B. New Insight into Watershed Systems

Narrator: This is Science Today. A mathematical technique similar to one used in astrophysics has helped researchers measure how long watersheds hold water and over what time scales they released that water into streams. James Kirchner, a professor of geology and geophysics at the University of California, Berkeley, was one of the study's lead authors.

Kirchner: In general, watersheds flush themselves out over much longer time scales and having much longer chemical memory of the rain that has fallen on them or the fertilizers that have been spread on them or what have you, than anyone previously expected.

Narrator: Basically, contaminants will initially be flushed out quickly, but then low-level contamination will be fed to streams for a surprisingly long time. Kirchner recently used a similar mathematical technique to measure the time lag of the Earth's recovery after an extinction event.

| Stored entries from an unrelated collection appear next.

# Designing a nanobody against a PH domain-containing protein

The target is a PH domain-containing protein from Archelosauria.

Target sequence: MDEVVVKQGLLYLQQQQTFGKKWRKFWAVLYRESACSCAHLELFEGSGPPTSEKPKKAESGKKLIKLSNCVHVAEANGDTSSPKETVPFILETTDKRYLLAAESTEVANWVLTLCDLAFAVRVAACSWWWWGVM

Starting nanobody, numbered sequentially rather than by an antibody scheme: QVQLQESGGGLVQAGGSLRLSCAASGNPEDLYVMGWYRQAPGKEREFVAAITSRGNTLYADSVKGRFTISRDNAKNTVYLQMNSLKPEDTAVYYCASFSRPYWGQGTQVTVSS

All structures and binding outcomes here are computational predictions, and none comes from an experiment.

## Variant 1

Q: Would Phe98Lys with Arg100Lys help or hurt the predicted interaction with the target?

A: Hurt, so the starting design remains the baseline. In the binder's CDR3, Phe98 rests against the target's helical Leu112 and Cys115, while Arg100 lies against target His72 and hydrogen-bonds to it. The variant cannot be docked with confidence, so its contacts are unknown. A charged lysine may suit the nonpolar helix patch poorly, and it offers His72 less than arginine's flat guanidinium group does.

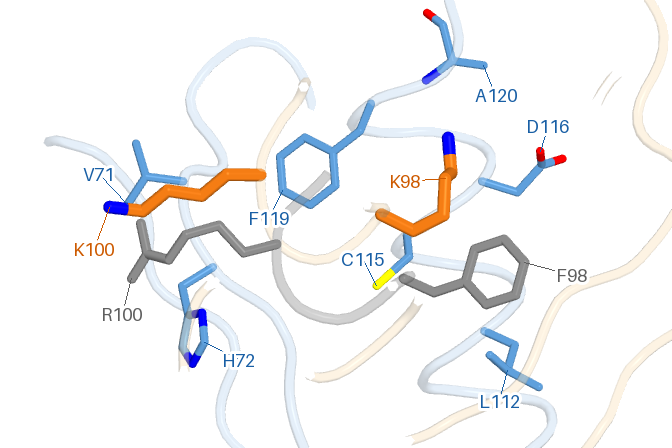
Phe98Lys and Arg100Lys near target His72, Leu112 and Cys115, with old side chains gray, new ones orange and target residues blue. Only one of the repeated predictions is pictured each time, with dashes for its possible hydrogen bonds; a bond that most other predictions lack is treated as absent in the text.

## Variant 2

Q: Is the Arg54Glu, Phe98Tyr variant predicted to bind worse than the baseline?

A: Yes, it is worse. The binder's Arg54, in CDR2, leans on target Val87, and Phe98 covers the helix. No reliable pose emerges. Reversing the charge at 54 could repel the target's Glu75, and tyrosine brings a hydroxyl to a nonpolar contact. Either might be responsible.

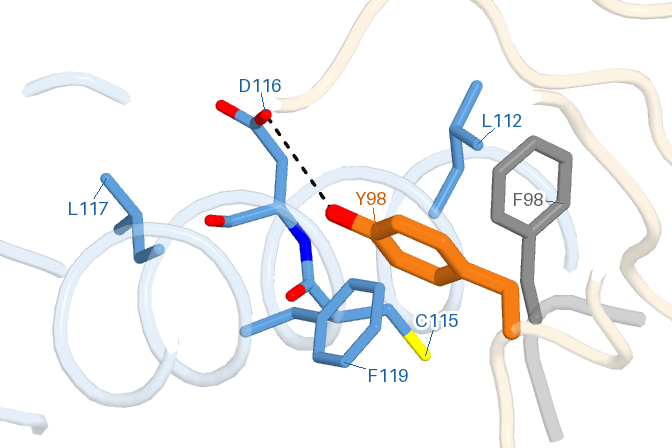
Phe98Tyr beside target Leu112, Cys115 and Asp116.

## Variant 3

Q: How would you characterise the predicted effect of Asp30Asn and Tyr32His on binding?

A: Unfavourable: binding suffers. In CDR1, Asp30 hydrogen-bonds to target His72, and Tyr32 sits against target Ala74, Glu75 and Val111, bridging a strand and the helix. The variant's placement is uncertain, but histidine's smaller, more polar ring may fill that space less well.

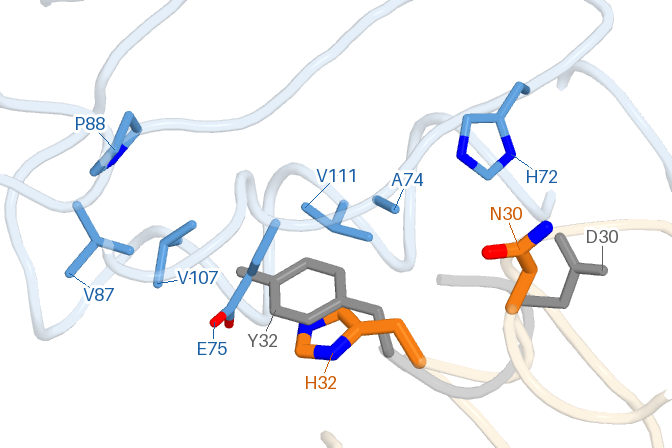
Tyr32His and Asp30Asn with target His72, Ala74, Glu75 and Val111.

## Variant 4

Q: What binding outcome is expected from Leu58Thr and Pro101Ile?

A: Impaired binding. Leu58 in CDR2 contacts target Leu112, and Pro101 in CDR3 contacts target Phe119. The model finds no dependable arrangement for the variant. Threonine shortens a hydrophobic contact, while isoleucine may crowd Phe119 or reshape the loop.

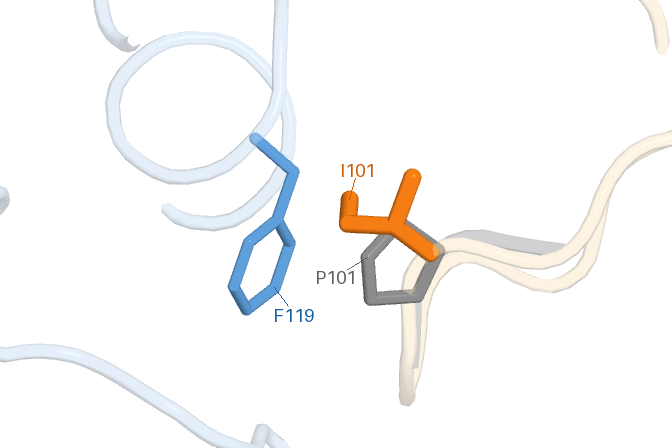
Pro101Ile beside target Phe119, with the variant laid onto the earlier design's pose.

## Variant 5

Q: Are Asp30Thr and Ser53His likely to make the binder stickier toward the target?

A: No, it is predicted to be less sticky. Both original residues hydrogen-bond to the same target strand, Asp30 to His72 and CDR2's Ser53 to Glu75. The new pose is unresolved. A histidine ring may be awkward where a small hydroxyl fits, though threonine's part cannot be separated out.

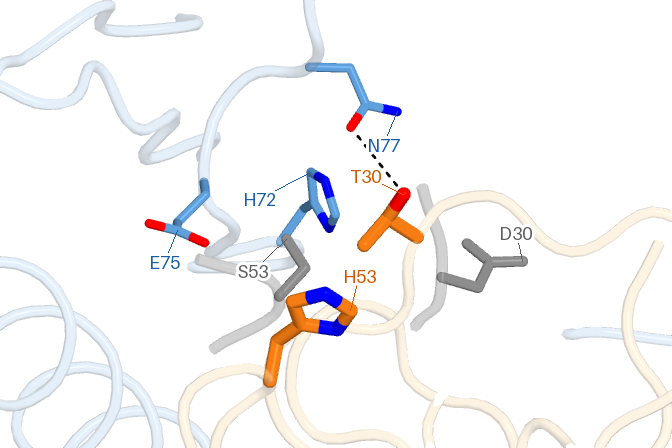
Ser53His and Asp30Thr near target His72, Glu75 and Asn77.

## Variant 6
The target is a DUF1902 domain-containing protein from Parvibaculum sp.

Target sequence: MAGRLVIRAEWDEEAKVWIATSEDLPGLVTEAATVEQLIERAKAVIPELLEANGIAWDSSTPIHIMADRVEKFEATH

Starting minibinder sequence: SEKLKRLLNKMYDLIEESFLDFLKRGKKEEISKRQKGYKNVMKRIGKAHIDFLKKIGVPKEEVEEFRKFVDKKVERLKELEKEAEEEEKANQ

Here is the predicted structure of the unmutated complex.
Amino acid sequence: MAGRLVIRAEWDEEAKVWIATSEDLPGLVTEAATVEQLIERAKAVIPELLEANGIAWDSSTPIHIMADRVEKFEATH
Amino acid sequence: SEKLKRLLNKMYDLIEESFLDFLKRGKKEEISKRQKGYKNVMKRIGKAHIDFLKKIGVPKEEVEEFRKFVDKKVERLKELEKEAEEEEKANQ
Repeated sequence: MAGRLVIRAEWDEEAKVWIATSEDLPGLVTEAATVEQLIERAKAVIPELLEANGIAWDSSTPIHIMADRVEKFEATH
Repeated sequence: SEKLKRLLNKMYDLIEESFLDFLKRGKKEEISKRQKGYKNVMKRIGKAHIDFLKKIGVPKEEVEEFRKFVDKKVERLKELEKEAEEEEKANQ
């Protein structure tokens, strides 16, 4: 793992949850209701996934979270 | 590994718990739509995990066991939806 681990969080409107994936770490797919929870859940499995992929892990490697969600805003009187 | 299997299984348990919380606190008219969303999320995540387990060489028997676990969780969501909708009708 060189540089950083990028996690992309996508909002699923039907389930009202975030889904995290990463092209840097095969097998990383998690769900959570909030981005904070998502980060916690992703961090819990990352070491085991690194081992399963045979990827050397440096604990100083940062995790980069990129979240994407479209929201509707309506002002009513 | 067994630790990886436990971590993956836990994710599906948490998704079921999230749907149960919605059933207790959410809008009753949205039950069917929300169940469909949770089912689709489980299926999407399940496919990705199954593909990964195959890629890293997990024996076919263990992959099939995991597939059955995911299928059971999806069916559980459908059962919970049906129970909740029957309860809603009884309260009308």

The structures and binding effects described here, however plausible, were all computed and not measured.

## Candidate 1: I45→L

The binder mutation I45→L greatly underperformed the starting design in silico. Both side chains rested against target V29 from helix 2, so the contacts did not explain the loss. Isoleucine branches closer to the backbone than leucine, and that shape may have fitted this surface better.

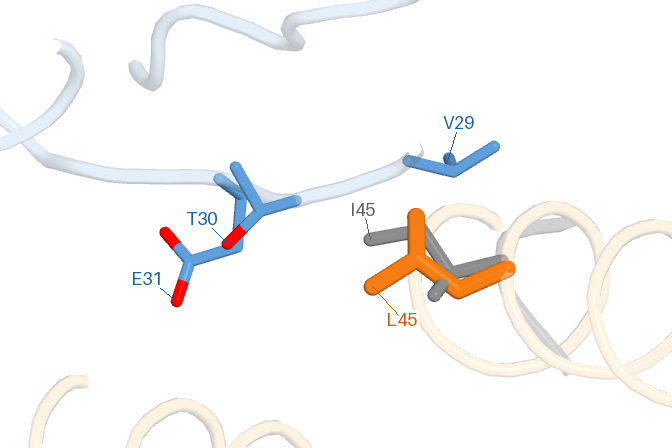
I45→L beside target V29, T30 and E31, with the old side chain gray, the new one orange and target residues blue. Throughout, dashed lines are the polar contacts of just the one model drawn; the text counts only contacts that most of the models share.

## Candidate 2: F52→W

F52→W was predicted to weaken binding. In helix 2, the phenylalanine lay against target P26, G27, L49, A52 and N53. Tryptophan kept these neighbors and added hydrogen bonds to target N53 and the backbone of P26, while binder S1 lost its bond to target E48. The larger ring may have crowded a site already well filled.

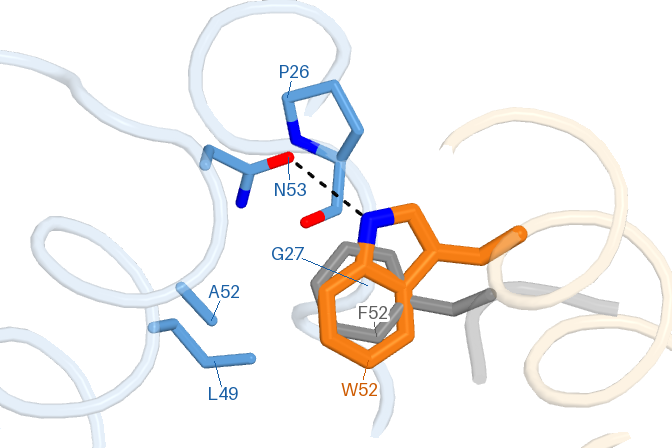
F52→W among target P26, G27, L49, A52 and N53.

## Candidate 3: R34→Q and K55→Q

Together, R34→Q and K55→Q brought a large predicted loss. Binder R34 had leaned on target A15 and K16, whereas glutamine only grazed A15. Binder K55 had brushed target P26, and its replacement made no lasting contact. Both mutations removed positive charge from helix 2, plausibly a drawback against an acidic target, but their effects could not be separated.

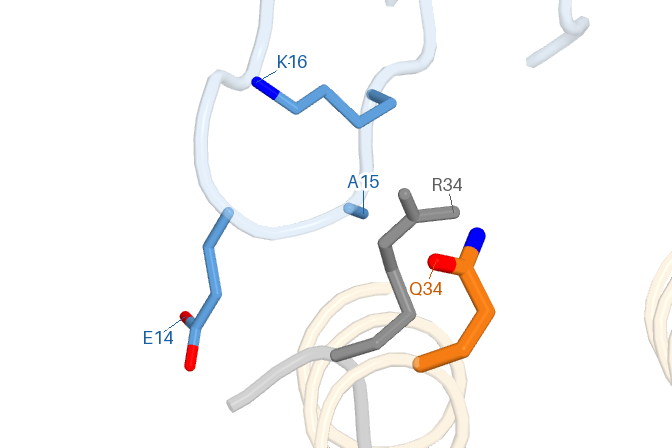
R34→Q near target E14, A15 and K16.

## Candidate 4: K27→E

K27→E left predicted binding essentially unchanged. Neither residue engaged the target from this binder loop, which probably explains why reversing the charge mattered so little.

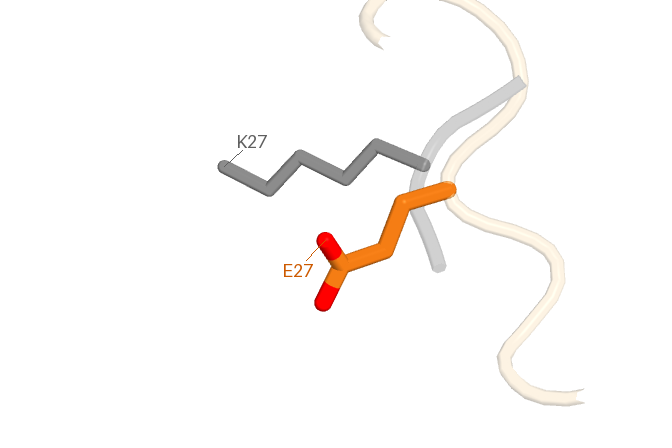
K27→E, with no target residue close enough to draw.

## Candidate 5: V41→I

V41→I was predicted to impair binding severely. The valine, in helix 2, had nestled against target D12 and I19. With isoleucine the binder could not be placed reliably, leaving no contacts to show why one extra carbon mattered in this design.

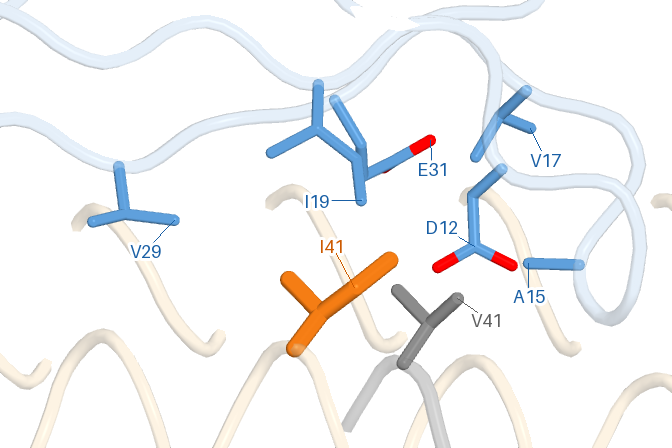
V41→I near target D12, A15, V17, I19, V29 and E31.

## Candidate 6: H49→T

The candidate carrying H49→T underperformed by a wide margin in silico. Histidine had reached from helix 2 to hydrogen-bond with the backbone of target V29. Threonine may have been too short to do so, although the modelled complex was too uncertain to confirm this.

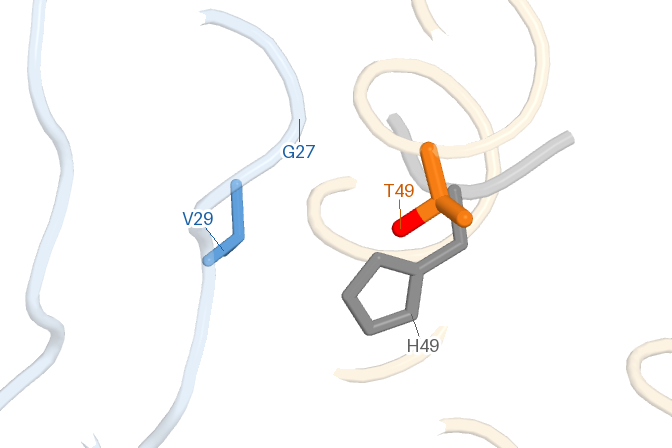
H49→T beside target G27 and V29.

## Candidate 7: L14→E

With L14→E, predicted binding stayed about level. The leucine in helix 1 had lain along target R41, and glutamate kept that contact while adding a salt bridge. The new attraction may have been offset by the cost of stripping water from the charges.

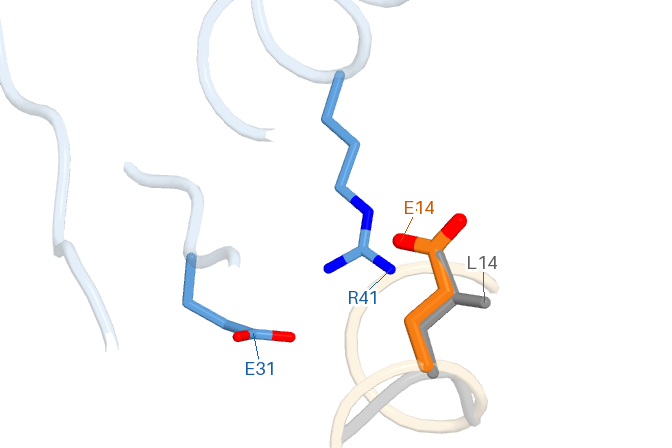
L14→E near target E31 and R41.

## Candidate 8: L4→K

Kirchner: The actual sort of mathematics is all done fairly simply on a personal computer. So, intellectually it's rocket science, but these days it's very simple to do the calculations.

Narrator: For Science Today, I'm Larissa Branin.

C. The Many Sources of an Ozone-depleting Substance

Narrator: This is Science Today. Methyl bromide is a substance that's produced naturally by the oceans and plants on land. But it's also a widely manufactured pesticide and by-product of fuel combustion. Robert Rhew, a researcher at the University of California's Scripps Institution of Oceanography, says because methyl bromide is an ozone-depleting substance, there are national efforts to control its production.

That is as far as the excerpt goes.